Alfred Hermann Friedrich Vagts (December 1, 1892 in Basbeck – June 19, 1986 in Cambridge) was a German poet and historian.

Vagts served in the First World War as a Captain in the German military and was awarded the Iron Cross first class. In the years 1923-1932 Vagts was a historian at the Institut für auswärtige Politik (Institute for Foreign Affairs) at the Hamburg university. In this role Vagts visited the Yale university in the United States where he worked with American historian Charles A. Beard. In 1927 he married Beard's daughter, Miriam.[1]. Their son, Detlev, was born in 1929[2].

In 1932, with the rise of Nazism, the Vagts family left Germany for the UK. In 1933 they moved to the US, where Alfred became a US citizen. Initially he worked as an independent scholar. Between 1938 and 1939, he was a visiting professor at Harvard University before becoming a member of the Institute for Advanced Study at Princeton, where he remained until 1942. Then, until the end of WWII, Vagts served on the Board of Economic Warfare. After the war, and until his death, Vagts continued to work as an independent scholar[3]

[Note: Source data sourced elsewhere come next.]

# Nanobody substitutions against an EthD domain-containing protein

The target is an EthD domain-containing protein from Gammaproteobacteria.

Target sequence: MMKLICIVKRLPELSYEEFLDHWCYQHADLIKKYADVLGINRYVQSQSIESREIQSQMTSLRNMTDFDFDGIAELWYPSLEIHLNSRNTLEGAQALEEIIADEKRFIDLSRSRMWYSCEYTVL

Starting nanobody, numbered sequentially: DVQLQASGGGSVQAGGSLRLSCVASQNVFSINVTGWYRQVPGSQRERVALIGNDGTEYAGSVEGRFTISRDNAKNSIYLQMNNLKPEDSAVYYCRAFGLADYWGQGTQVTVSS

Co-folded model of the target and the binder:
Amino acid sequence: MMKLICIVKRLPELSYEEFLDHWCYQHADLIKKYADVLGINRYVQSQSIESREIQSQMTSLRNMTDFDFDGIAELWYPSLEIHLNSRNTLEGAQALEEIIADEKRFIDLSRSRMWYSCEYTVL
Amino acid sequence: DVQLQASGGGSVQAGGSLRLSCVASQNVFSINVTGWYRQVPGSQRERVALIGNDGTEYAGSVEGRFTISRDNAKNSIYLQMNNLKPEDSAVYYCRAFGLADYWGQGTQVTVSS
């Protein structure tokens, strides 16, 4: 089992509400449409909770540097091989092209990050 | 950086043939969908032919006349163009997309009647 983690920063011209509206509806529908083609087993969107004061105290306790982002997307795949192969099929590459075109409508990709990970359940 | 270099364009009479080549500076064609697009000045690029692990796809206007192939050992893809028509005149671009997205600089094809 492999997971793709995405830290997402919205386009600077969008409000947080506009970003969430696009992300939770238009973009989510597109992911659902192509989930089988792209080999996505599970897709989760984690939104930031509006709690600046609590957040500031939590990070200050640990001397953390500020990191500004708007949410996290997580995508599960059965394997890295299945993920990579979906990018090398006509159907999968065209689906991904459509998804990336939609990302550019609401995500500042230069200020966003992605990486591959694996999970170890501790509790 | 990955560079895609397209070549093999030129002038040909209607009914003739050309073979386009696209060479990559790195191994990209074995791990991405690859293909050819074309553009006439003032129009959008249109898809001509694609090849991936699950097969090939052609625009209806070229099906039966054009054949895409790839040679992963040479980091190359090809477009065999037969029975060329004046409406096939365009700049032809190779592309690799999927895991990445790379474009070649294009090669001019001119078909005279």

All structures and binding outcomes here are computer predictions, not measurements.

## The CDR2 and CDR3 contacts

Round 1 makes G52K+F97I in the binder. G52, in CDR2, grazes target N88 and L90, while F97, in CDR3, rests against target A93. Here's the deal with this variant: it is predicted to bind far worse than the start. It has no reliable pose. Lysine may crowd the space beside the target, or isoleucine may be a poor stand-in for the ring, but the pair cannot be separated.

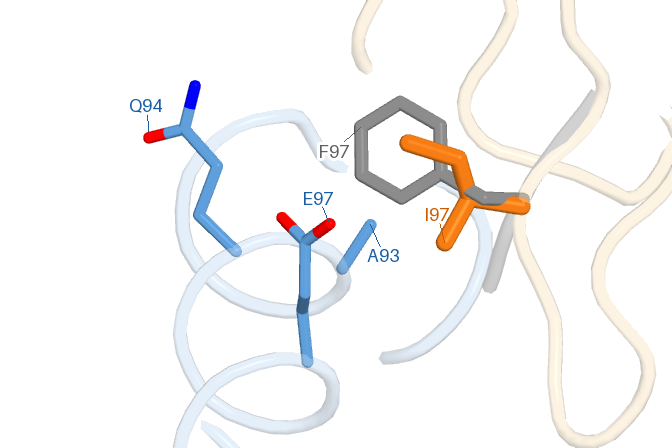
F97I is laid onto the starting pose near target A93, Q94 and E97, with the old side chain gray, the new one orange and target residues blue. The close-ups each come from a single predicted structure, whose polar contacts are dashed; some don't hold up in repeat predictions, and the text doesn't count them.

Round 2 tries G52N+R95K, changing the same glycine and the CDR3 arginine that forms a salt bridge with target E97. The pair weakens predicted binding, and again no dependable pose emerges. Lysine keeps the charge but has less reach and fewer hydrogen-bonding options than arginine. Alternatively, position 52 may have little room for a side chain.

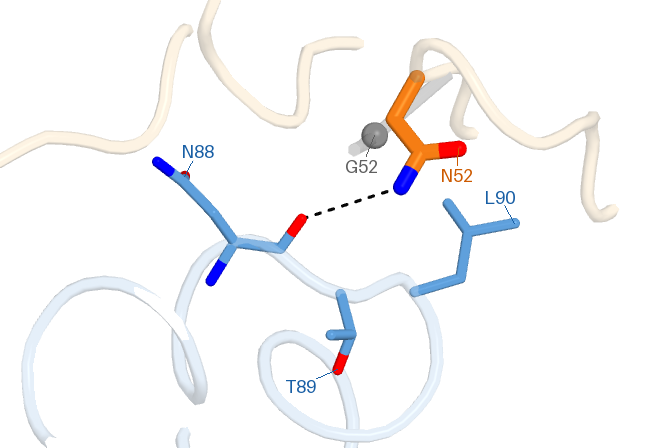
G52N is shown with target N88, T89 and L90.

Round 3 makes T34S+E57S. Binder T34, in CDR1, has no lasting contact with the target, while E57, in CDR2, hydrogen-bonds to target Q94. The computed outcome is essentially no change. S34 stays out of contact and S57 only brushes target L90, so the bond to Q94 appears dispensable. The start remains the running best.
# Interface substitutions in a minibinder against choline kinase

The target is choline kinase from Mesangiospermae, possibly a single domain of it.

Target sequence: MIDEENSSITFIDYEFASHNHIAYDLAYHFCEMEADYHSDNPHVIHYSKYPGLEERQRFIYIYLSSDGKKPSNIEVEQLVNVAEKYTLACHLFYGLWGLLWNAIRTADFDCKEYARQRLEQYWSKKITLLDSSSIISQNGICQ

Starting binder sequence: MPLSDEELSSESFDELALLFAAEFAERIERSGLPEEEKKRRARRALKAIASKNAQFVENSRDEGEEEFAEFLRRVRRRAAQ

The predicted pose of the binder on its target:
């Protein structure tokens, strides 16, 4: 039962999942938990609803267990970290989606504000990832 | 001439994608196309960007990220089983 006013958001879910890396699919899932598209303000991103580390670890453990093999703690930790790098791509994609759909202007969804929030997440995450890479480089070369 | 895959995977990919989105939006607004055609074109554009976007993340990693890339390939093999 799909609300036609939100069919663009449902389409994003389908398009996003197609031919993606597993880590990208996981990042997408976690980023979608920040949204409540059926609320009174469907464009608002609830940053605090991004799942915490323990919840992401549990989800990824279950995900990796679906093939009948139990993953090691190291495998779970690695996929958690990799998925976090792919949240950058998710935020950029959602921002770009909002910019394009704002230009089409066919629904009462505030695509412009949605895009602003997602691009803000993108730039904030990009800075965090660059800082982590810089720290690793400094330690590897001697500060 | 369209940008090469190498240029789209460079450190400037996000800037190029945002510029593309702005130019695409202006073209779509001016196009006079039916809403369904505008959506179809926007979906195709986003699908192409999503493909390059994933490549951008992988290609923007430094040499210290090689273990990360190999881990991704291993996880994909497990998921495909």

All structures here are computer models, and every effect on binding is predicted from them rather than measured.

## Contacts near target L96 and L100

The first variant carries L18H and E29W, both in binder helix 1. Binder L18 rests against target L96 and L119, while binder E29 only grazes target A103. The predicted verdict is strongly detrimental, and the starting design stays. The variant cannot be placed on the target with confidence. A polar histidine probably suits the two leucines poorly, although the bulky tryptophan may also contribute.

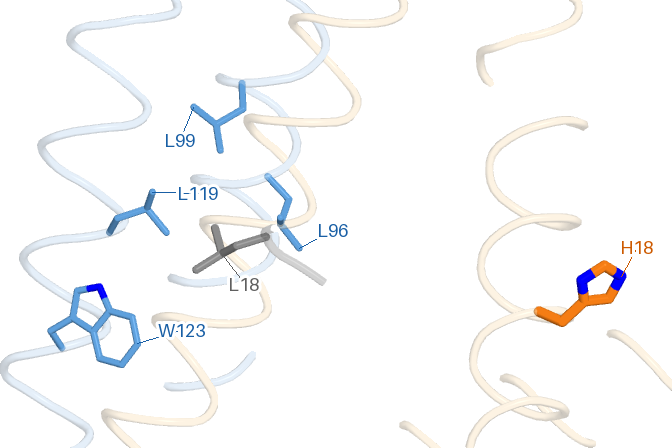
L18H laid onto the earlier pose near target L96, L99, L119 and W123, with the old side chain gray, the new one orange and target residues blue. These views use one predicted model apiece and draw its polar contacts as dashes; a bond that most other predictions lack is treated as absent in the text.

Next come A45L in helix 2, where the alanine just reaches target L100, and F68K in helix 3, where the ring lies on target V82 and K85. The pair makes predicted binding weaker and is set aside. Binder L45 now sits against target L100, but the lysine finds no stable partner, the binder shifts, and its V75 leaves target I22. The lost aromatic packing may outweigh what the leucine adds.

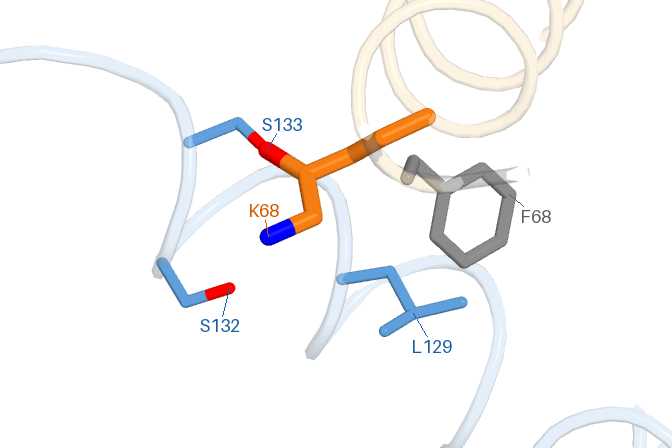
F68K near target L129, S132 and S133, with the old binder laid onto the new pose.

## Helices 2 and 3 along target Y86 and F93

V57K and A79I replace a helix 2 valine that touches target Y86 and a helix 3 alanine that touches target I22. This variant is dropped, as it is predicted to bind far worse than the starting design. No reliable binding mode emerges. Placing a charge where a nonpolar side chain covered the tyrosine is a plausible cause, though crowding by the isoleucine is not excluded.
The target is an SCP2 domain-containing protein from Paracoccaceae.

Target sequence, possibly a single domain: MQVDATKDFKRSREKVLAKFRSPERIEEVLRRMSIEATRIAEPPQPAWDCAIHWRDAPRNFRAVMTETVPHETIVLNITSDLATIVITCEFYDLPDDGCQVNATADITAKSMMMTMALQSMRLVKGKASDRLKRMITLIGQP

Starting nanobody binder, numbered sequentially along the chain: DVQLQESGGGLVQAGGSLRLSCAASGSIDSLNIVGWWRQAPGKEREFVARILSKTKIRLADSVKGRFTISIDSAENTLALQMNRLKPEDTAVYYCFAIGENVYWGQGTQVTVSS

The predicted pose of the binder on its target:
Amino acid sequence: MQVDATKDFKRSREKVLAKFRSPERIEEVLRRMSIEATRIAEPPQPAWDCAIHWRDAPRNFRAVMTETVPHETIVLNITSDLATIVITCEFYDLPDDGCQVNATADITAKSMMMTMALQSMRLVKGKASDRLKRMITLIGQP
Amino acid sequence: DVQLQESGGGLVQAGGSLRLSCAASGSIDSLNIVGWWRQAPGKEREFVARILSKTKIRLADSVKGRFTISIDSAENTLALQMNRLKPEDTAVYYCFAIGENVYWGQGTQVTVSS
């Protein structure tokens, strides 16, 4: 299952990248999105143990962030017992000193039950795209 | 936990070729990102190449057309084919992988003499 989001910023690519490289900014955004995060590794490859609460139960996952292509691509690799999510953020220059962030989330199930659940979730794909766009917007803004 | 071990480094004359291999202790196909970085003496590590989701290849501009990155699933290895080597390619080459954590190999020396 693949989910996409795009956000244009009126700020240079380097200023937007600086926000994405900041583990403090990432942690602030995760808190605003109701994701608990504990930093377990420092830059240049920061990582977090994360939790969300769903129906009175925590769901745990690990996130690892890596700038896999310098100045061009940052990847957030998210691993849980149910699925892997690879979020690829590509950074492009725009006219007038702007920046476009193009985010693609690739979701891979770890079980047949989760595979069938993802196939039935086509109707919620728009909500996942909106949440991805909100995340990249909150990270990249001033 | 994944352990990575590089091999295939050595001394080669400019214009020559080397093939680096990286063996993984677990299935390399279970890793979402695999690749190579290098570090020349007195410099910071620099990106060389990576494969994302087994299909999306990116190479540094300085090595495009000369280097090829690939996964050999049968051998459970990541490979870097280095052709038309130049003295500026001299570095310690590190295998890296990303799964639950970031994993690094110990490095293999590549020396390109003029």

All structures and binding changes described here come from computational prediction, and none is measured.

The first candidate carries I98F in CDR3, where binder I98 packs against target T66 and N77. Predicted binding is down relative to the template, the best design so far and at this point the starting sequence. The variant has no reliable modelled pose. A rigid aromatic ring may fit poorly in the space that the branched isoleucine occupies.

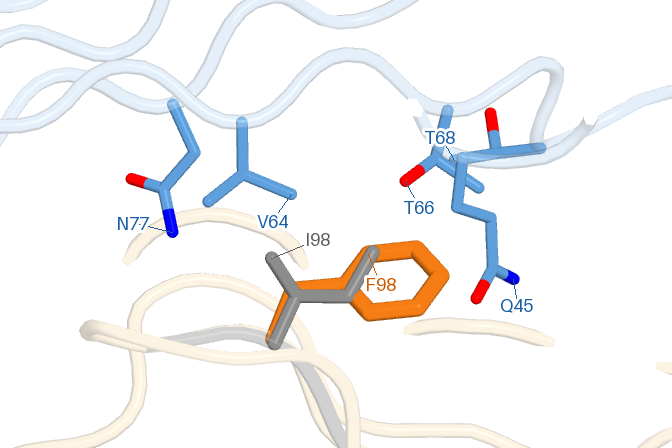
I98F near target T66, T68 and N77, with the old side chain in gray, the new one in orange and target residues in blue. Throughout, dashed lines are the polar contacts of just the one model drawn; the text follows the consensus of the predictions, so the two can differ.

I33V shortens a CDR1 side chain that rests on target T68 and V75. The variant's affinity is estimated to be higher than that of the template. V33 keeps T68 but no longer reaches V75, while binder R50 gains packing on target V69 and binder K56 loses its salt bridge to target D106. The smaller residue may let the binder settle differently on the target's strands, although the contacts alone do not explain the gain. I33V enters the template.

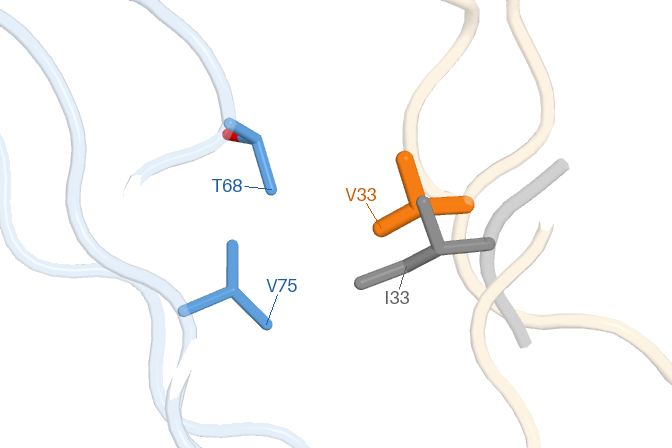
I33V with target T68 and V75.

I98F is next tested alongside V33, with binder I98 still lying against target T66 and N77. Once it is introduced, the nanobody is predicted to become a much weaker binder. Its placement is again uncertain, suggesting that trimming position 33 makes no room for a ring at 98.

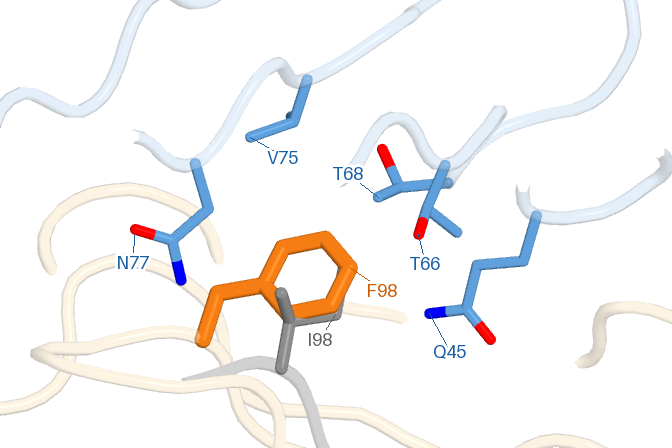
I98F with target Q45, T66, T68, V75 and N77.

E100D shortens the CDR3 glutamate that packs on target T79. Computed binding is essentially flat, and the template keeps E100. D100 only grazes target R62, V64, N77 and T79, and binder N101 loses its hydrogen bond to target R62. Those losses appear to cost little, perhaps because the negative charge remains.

Vagts's work comprises scientific and literary books as well as essays. His most well known work is The History of Militarism, Civilian and Military[4]. Vagts collaborated with Hajo Holborn, Eckhart Kehr, George W. Hallgarten, Fritz T. Epstein and Hans Rosenberg.[3]

Bibliography

  • The History Of Militarism, New York, 1937
  • Alfred Vagts and Caroline Farrar Ware, The Cultural Approach to History, 1940
  • Hitler's Second Army, Washington, 1943
  • Geography in War and Geopolitics, 1943
  • Landing Operations: Strategy, Psychology, Tactics, Politics, from Antiquity to 1945, Harrisburg, 1946
  • Defense and Diplomacy: The Soldier and the Conduct of Foreign Relations, Londres/New York, 1956
  • The Military Attaché, Princeton, 1967

References

  1. ^ "MIRIAM BEARD VAGTS". The New York Times. September 7, 1983. Retrieved May 29, 2019.
  2. ^ "Detlev F. Vagts '51: 1929-2013". Harvard Law Today. January 1, 2014. Retrieved May 29, 2019.
  3. ^ a b Claus-Dieter Krohn: Geschichtswissenschaften. In: Claus-Dieter Krohn u. a. (Ed.): Handbuch der deutschsprachigen Emigration 1933–1945. Darmstadt 1998, pp. 747–760.
  4. ^ Crim, Brian (1999). "Vagts, Alfred". Encyclopedia of Historians and Historical Writing. Vol. 2. Chicago: Fitzroy Dearborn Publishers. p. 1251.